研究显示,LncRNA MEG3是介导DR发生发展的重要RNA分子,在DR患者血清中,LncRNA MEG3水平显著降低[14];过表达MEG3可抑制DR大鼠模型和细胞模型内皮间充质转化,缓解视网膜病变[15]。本实验以LncRNA MEG3过表达质粒干预处理DR大鼠模型和细胞模型,可降低炎症因子IL-6、IL-1β表达,抑制炎症发生及进展,减轻高糖导致的HRMEC及大鼠视网膜血管内皮细胞凋亡,修复DR大鼠视网膜血管屏障功能。这表明过表达LncRNA MEG3可抑制DR大鼠视网膜血管内皮细胞凋亡,再次证实了其对DR可起到防治作用。

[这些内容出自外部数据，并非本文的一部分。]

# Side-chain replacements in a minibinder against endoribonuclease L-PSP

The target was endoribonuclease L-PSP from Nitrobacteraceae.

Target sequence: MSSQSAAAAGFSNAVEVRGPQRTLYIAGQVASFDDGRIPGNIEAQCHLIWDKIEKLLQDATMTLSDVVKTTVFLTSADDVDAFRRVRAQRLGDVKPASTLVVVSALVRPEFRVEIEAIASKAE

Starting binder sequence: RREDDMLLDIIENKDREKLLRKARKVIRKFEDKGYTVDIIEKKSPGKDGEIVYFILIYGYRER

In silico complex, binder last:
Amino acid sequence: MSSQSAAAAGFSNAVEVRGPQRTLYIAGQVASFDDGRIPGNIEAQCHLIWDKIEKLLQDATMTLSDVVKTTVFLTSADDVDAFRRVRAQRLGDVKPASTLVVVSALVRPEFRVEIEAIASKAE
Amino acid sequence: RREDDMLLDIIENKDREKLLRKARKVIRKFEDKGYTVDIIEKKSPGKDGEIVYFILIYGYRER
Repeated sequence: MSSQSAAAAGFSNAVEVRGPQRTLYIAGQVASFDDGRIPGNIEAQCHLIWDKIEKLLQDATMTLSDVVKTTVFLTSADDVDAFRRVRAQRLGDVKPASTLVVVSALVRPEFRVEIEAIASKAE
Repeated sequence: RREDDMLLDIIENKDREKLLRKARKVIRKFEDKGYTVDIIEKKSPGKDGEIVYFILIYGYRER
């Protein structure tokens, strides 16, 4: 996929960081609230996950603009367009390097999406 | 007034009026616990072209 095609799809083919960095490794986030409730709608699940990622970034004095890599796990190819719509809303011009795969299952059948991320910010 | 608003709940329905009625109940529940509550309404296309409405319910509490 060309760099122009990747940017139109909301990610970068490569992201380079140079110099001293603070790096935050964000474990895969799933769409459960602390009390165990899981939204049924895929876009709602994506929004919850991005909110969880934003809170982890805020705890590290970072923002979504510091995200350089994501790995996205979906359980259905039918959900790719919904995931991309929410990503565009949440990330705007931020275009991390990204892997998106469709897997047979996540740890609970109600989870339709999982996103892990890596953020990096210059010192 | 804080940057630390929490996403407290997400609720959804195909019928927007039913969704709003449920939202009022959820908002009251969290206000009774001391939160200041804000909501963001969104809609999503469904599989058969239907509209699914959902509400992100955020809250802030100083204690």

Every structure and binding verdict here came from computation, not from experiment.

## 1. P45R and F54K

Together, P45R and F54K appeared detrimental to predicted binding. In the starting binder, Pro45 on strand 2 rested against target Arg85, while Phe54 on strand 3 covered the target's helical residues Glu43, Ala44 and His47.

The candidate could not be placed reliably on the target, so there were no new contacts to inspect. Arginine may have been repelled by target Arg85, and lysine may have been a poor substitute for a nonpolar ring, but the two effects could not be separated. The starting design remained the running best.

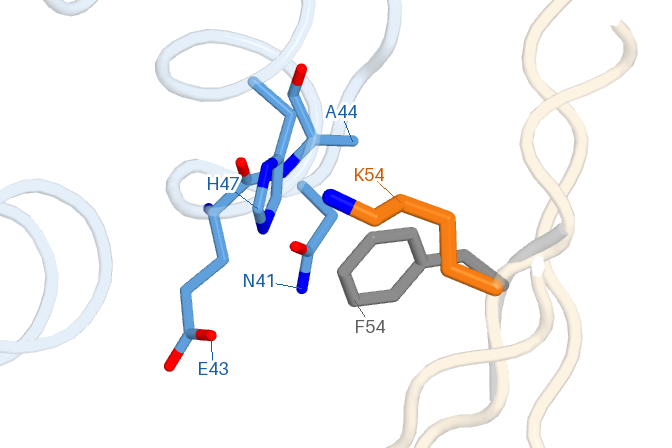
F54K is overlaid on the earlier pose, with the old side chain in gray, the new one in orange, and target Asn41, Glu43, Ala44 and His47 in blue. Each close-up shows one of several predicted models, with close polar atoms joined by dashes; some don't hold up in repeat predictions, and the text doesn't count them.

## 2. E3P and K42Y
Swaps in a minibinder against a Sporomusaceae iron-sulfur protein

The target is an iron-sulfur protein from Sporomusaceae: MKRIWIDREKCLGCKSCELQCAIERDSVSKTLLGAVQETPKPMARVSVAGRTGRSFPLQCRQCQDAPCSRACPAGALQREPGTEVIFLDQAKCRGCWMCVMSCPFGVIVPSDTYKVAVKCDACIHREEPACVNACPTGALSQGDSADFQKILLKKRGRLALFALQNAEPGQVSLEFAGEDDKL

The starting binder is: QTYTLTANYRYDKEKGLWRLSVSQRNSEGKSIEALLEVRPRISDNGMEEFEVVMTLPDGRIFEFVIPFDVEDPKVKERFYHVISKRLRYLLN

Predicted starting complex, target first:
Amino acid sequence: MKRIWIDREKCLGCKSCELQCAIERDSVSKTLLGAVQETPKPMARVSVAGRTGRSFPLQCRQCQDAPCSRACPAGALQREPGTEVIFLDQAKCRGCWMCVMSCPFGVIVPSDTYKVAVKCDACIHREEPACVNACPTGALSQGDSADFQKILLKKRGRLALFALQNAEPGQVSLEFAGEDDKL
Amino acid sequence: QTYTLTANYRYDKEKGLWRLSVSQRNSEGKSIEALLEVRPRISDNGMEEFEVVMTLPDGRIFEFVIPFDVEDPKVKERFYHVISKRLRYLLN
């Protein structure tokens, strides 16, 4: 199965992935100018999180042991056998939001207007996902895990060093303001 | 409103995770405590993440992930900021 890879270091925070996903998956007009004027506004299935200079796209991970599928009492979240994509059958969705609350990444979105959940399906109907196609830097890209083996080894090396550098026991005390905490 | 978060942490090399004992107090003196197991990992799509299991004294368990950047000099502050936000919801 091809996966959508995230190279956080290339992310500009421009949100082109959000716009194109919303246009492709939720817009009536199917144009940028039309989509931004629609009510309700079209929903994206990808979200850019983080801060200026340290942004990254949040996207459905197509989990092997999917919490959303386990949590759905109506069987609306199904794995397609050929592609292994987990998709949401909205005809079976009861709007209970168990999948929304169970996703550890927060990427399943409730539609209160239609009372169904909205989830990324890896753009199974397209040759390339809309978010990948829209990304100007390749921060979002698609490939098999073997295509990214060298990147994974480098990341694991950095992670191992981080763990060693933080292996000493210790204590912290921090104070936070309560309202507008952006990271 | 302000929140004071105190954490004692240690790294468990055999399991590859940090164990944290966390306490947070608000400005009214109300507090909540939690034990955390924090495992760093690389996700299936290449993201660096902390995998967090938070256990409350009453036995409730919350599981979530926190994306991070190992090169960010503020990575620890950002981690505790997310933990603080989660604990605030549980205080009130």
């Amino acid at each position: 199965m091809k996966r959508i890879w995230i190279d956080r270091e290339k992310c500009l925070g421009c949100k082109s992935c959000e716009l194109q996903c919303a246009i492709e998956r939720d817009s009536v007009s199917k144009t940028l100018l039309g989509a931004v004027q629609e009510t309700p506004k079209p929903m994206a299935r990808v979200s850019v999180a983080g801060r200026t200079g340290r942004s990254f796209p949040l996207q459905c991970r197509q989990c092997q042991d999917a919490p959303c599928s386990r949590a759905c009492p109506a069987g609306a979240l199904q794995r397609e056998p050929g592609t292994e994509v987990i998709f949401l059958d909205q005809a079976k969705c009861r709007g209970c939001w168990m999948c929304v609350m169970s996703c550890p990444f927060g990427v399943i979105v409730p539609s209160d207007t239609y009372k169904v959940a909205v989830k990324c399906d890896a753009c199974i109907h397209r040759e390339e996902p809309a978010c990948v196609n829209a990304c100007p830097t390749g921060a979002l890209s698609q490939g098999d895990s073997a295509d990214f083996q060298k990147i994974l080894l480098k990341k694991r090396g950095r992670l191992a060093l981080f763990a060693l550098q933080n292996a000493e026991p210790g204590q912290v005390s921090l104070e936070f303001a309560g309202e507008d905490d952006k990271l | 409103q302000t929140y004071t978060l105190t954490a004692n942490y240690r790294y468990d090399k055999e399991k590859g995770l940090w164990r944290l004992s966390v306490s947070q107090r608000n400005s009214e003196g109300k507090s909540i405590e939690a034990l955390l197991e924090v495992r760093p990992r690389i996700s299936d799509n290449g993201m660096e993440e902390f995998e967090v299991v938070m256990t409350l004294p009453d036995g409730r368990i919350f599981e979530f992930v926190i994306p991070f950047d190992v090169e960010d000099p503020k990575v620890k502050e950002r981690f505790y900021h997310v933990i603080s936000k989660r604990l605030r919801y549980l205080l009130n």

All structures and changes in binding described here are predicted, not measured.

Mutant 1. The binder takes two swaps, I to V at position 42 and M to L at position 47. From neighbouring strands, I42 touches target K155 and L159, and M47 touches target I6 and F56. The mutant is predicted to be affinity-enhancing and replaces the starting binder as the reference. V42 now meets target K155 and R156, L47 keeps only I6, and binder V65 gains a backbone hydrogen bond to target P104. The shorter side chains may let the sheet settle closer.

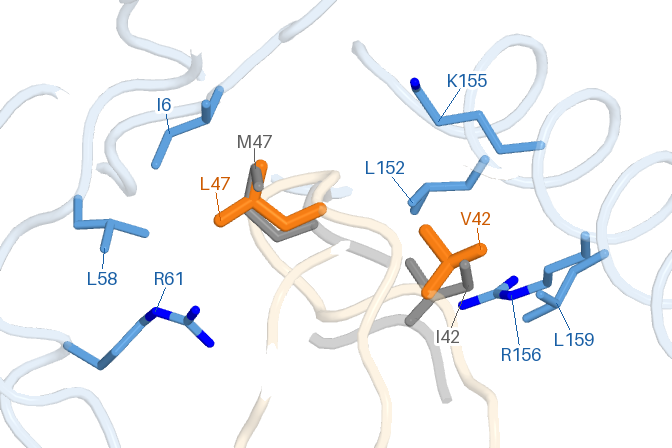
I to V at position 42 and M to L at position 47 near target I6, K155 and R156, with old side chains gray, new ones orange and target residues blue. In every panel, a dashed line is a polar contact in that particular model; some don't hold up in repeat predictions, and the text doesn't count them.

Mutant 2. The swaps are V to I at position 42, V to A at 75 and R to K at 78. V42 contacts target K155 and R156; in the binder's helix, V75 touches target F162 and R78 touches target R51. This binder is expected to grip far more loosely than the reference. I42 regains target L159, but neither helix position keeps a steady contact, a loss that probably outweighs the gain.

DR发病原因复杂,高糖引发的炎症是导致DR患者视网膜微血管内皮细胞凋亡的主要病理因素,减轻炎症、抑制视网膜血管内皮细胞凋亡是防治DR的重要手段[16-17]。miR-145-5p可介导炎症因子诱导的炎症反应,抑制炎症因子表达,阻断炎症信号转导,显著减轻脂多糖引发的小胶质细胞炎症反应,从而改善继发性脊髓损伤[18-19],还可保护视网膜神经节细胞免受高糖诱导的炎症损伤[8]。而LncRNA MEG3可通过靶向抑制miR-145-5p表达,影响结核杆菌感染的巨噬细胞的生物学活性[20],因而推测下调miR-145-5p表达可能是过表达MEG3治疗DR的分子机制。本研究以miR-145-5p agomir上调DR大鼠及细胞模型中miR-145-5p的表达,可增强炎症因子表达,放大炎症反应,促进HRMEC及视网膜血管内皮细胞凋亡,加重DR大鼠视网膜血管屏障功能损伤,而过表达LncRNA MEG3可靶向下调HRMEC中miR-145-5p表达,并抑制DR大鼠视网膜组织过表达miR-145-5p。另外,本实验结果显示,miR-145-5p agomir可减弱过表达LncRNA MEG3对炎症因子表达的抑制作用,拮抗对炎症的减轻功效,最终逆转过表达LncRNA MEG3对视网膜血管内皮细胞凋亡的改善作用。这表明miR-145-5p介导DR的发生发展过程,LncRNA MEG3可通过靶向下调miR-145-5p抑制炎症反应,从而减轻DR大鼠视网膜血管内皮细胞凋亡。
综上所述,LncRNA MEG3可靶向下调HRMEC中miR-145-5p表达,从而降低高糖引发的炎症因子表达,抑制视网膜组织炎症及视网膜血管内皮细胞凋亡,改善血管通透性,进而修复血-视网膜屏障功能。本研究为DR的防治提供了新的候选治疗靶点,为DR临床治疗策略的改进及发展提供了参考。